== Segment start ==

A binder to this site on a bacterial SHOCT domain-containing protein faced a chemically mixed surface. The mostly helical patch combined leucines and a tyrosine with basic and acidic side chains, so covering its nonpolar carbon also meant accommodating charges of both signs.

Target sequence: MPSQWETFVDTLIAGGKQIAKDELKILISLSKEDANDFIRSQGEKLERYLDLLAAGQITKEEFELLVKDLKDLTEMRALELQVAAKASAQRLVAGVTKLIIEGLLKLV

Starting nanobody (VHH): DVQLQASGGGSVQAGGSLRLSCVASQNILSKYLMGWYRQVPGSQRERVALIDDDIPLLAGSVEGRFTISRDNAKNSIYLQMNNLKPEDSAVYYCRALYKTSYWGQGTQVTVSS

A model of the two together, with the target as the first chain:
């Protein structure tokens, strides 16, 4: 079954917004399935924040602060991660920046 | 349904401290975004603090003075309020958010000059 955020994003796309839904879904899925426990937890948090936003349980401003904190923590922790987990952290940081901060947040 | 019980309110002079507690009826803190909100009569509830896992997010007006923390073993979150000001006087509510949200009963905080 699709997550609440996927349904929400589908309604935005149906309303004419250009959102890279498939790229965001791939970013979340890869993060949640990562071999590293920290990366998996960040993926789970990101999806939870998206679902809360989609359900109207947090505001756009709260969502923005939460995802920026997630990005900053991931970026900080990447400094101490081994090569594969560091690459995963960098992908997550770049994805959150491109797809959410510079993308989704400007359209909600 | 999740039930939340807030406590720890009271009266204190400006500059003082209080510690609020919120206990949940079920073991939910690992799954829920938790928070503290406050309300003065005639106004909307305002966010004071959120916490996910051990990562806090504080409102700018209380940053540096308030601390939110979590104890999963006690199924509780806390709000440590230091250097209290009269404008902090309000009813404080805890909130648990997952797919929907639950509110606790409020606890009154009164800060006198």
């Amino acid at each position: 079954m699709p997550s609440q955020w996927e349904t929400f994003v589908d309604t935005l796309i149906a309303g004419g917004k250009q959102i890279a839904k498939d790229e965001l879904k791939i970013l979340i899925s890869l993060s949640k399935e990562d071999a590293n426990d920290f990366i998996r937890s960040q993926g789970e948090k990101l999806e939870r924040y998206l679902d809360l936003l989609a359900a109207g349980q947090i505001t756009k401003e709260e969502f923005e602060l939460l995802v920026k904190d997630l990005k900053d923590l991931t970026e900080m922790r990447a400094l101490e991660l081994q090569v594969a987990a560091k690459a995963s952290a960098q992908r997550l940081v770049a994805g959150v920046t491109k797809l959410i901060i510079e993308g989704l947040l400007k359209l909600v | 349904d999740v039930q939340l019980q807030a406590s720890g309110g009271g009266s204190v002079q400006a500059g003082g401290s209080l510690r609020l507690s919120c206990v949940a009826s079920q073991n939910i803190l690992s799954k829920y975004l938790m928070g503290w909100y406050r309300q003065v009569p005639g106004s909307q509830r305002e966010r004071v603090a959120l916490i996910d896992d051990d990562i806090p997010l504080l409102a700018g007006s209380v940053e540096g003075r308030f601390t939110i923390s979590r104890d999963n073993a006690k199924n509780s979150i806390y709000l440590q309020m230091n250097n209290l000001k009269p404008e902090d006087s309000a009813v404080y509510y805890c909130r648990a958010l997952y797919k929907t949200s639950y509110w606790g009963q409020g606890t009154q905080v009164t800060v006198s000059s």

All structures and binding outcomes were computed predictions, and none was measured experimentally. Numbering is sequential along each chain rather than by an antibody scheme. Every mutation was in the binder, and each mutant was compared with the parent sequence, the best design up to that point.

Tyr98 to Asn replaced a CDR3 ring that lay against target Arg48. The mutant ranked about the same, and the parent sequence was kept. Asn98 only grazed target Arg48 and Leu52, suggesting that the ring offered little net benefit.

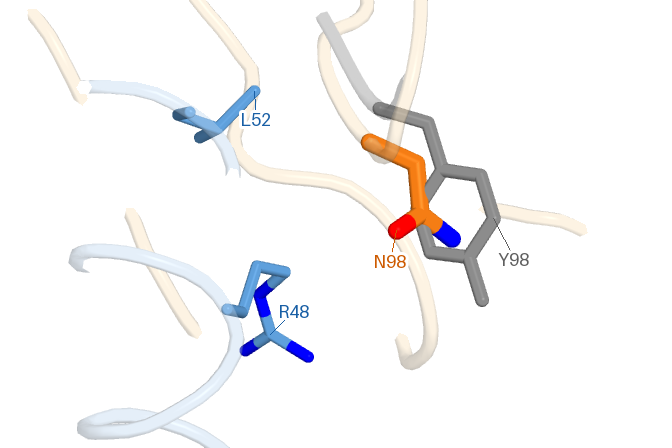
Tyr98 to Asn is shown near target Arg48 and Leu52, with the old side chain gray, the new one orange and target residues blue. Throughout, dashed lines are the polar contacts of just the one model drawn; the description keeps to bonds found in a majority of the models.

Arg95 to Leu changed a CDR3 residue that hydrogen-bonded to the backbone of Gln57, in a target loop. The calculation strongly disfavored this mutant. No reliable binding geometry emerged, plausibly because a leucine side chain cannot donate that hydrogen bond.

== Segment end ==

▶ _Problem statement_:
With pictures left out, extract the lines from the one containing "Tyr98 to Asn replaced" to the end of the material above, both included, exactly as written.

▶ _Solution to this problem_:
Tyr98 to Asn replaced a CDR3 ring that lay against target Arg48. The mutant ranked about the same, and the parent sequence was kept. Asn98 only grazed target Arg48 and Leu52, suggesting that the ring offered little net benefit.

Tyr98 to Asn is shown near target Arg48 and Leu52, with the old side chain gray, the new one orange and target residues blue. Throughout, dashed lines are the polar contacts of just the one model drawn; the description keeps to bonds found in a majority of the models.

Arg95 to Leu changed a CDR3 residue that hydrogen-bonded to the backbone of Gln57, in a target loop. The calculation strongly disfavored this mutant. No reliable binding geometry emerged, plausibly because a leucine side chain cannot donate that hydrogen bond.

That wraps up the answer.